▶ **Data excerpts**
--- START ---
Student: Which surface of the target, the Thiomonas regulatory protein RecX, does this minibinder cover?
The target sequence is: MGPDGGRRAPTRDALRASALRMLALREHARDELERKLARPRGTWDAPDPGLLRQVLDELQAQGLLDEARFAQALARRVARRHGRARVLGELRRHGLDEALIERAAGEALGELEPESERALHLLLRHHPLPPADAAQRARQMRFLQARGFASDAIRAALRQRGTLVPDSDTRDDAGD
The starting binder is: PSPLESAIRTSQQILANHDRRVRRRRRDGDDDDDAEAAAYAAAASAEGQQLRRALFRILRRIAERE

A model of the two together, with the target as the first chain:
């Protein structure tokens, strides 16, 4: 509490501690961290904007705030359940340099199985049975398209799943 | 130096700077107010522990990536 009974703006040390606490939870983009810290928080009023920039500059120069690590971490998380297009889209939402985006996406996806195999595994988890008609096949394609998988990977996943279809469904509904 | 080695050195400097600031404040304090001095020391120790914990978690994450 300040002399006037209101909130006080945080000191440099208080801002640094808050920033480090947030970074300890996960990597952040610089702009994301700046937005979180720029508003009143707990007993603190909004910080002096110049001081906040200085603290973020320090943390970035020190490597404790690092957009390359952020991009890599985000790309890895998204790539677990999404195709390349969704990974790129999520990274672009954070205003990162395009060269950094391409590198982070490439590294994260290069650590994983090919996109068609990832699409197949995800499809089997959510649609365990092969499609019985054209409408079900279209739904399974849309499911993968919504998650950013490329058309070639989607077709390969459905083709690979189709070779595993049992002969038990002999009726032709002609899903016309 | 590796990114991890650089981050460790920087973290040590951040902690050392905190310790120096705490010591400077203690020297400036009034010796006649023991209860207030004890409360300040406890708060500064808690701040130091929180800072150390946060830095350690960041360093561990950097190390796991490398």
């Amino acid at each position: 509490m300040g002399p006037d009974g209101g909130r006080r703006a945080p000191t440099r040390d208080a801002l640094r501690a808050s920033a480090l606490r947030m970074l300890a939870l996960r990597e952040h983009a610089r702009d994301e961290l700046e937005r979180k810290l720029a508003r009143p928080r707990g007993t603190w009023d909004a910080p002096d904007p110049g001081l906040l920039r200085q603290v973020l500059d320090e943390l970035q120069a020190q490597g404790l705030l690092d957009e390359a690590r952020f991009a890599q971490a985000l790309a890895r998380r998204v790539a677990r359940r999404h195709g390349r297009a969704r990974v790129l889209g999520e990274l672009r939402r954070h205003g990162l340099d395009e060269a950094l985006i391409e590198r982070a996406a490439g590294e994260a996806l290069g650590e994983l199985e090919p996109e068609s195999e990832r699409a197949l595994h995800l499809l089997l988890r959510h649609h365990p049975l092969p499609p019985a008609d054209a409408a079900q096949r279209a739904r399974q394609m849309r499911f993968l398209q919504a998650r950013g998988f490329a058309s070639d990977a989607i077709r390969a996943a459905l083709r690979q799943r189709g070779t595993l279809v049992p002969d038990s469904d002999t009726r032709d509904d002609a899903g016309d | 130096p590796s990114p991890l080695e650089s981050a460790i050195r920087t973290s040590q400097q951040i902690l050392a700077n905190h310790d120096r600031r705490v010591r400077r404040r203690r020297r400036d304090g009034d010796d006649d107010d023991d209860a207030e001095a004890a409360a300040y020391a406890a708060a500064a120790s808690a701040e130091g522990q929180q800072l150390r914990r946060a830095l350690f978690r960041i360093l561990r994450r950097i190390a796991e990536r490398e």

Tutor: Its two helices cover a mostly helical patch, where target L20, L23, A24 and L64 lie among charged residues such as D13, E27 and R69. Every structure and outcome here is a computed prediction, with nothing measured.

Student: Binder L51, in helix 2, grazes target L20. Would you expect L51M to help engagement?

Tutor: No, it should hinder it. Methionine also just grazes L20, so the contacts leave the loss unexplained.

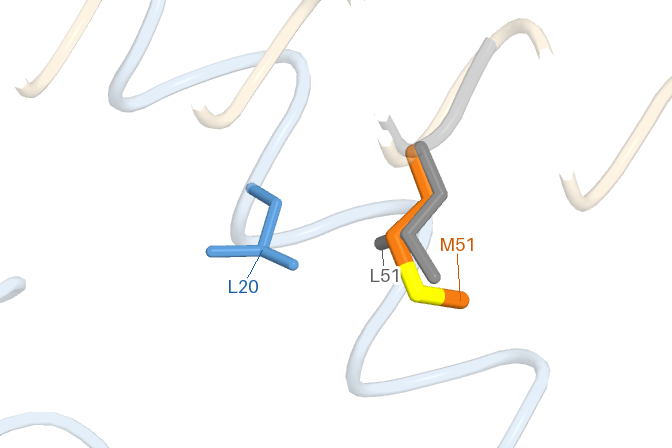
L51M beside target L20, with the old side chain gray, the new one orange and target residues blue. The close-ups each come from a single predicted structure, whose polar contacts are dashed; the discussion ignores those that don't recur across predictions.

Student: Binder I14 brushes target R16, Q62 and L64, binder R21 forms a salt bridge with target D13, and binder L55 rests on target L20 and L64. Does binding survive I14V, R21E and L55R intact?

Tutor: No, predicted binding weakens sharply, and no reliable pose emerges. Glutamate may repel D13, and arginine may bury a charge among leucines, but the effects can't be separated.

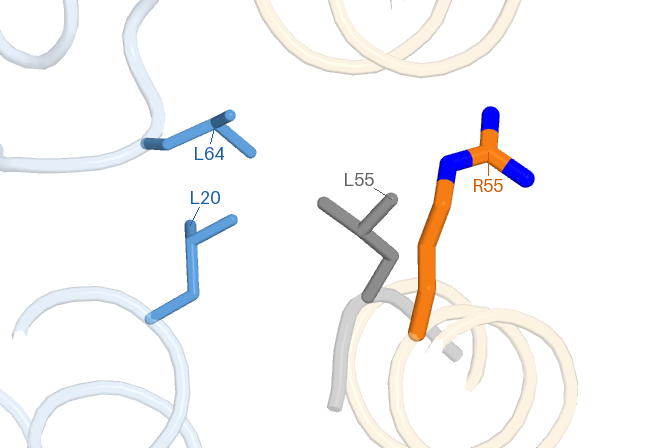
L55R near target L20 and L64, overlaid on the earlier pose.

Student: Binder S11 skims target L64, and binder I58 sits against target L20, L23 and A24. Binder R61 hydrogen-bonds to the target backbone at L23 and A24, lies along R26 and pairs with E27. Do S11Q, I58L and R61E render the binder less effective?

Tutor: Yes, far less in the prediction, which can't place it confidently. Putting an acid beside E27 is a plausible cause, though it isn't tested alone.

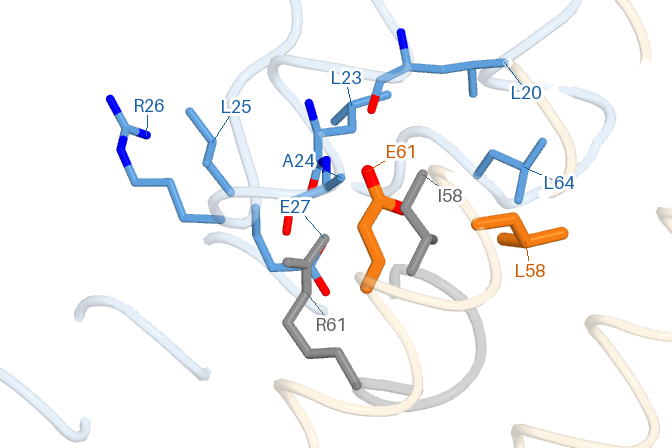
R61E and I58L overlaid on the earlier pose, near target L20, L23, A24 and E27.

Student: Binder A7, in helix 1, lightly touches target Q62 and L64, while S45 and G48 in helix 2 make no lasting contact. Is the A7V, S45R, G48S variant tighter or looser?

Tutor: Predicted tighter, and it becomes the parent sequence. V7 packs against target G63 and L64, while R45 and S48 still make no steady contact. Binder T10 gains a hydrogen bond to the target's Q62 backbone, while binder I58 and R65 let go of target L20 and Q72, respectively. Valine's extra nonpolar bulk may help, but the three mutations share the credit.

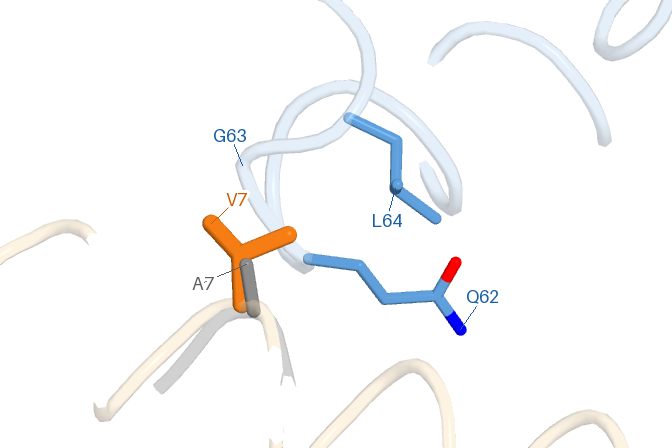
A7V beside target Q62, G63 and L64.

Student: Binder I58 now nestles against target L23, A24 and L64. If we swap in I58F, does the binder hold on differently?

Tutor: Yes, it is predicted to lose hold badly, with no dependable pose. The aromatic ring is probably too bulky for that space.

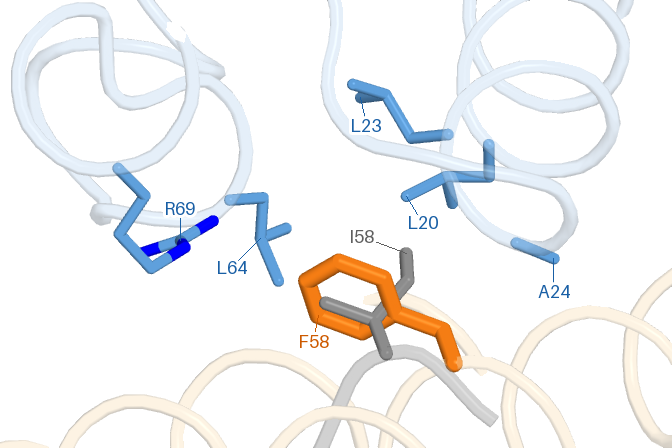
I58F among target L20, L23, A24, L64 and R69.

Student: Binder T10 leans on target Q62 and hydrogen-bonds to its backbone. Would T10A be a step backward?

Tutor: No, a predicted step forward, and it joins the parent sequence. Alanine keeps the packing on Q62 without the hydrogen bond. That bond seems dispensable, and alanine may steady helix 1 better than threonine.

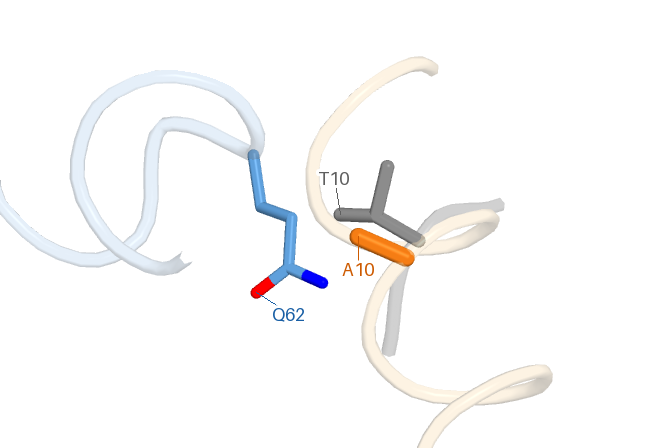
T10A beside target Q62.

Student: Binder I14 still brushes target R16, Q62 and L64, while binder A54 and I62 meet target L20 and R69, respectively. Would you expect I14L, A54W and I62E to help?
--- END ---
Lines holding the word "overlaid" are the answer; copy every one from the records above.

L55R near target L20 and L64, overlaid on the earlier pose.
R61E and I58L overlaid on the earlier pose, near target L20, L23, A24 and E27.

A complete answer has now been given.